По тону, каким было сказано его имя, Алексей понял: что-то не в порядке. Каким бы ни был Дуайт профессиональным ритором, но если что-то нарушало привычный ход жизни пастора, он не мог скрыть волнения, раздражения и даже страха. Алексей давно уже уяснил из разговоров с ним и его друзьями, что в любом мало-мальски непривычном, выходящем за рамки распорядка, по которому жил весь городок, случае все бежали в полицию. Или, если стряслось нечто личное, — к нему же, Дуайту, который, в свою очередь, бежал или звонил в участок… Сами горожане очень редко были способны принимать жесткие, мужские решения и брать на себя ответственность. И сейчас тон пастора выдавал растерянность и был неприятным, неестественным за растянувшей губы улыбкой. «Ну сказал бы, как у нас водится: ё-моё, Леша, в чем дело? Хотя я вроде бы ничего не натворил… А то прикидывается, что все у него о’кей…»

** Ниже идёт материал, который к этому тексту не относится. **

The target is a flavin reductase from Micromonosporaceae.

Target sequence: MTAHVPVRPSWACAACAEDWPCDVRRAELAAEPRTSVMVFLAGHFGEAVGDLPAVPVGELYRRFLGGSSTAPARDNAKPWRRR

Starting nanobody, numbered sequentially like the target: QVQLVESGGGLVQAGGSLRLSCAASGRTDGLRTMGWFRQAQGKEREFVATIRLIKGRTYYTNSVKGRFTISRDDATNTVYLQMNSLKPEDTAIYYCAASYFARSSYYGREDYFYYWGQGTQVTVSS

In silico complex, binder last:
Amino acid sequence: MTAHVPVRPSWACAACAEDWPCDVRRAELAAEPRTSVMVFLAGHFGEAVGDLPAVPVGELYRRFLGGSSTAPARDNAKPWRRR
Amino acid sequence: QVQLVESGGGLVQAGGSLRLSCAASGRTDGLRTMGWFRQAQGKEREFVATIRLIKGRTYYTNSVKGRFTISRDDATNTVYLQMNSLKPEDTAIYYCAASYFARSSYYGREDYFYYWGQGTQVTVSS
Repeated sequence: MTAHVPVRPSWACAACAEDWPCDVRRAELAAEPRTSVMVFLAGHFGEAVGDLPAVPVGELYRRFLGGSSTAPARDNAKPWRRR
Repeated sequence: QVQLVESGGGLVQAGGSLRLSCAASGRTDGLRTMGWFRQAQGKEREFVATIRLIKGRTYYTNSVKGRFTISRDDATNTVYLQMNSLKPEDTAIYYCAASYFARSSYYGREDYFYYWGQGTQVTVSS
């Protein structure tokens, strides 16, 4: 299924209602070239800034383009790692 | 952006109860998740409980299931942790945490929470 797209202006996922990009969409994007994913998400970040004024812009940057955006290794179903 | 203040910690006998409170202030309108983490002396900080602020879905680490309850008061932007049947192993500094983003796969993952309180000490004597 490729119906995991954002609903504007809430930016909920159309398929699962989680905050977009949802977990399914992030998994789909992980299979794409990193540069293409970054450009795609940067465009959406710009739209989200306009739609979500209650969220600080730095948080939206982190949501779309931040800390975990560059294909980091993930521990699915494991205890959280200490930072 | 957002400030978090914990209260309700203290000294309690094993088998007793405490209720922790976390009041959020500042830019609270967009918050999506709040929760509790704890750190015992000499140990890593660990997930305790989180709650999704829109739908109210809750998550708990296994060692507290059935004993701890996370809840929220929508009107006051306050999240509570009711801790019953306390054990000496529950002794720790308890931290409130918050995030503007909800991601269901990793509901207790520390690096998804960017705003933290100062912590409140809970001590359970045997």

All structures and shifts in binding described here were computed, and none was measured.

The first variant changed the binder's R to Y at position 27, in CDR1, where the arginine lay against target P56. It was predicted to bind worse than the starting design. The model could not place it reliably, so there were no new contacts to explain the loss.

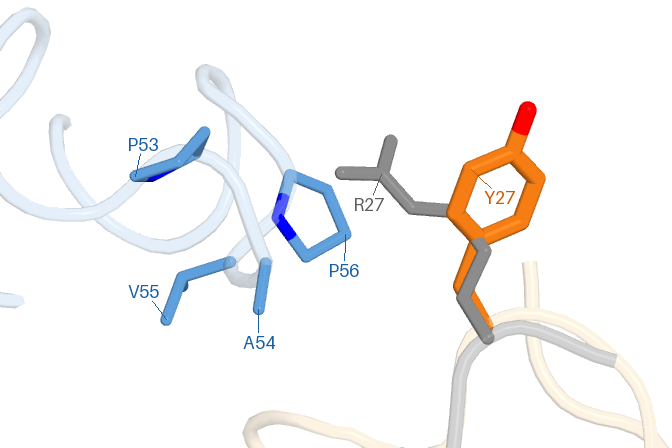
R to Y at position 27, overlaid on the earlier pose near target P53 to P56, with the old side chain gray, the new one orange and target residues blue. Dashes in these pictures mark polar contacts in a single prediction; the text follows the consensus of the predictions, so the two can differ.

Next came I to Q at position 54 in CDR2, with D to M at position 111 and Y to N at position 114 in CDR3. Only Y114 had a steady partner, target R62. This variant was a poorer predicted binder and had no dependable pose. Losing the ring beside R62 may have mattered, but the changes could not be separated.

— Алексей, мне надо сказать тебе несколько слов. — Дуайт повернулся и стал подниматься по лестнице.
— Я мигом. — Алексей посмотрел на Ларису. Та, как обычно, бывая в этом доме, словно натянула на лицо маску. — Подождешь?
— Давай, давай. Я буду на крыльце. Покурю.
— Алекс, — начал священник подчеркнуто серьезно, когда они оказались в коридоре второго этажа. — Алекс, ты давно знаешь Ларису?
— Да нет, Дуайт, мы в Нью-Йорке познакомились. По-моему, хорошая девушка. По крайней мере мне так кажется.
— Я думаю, что ты ошибаешься, Алекс. — Дуайт прошелся вдоль коридора, точно читал проповедь в воскресной школе. — Нью-Йорк — плохой город… Зачем Лариса поехала с тобой? Она хочет выйти за тебя замуж?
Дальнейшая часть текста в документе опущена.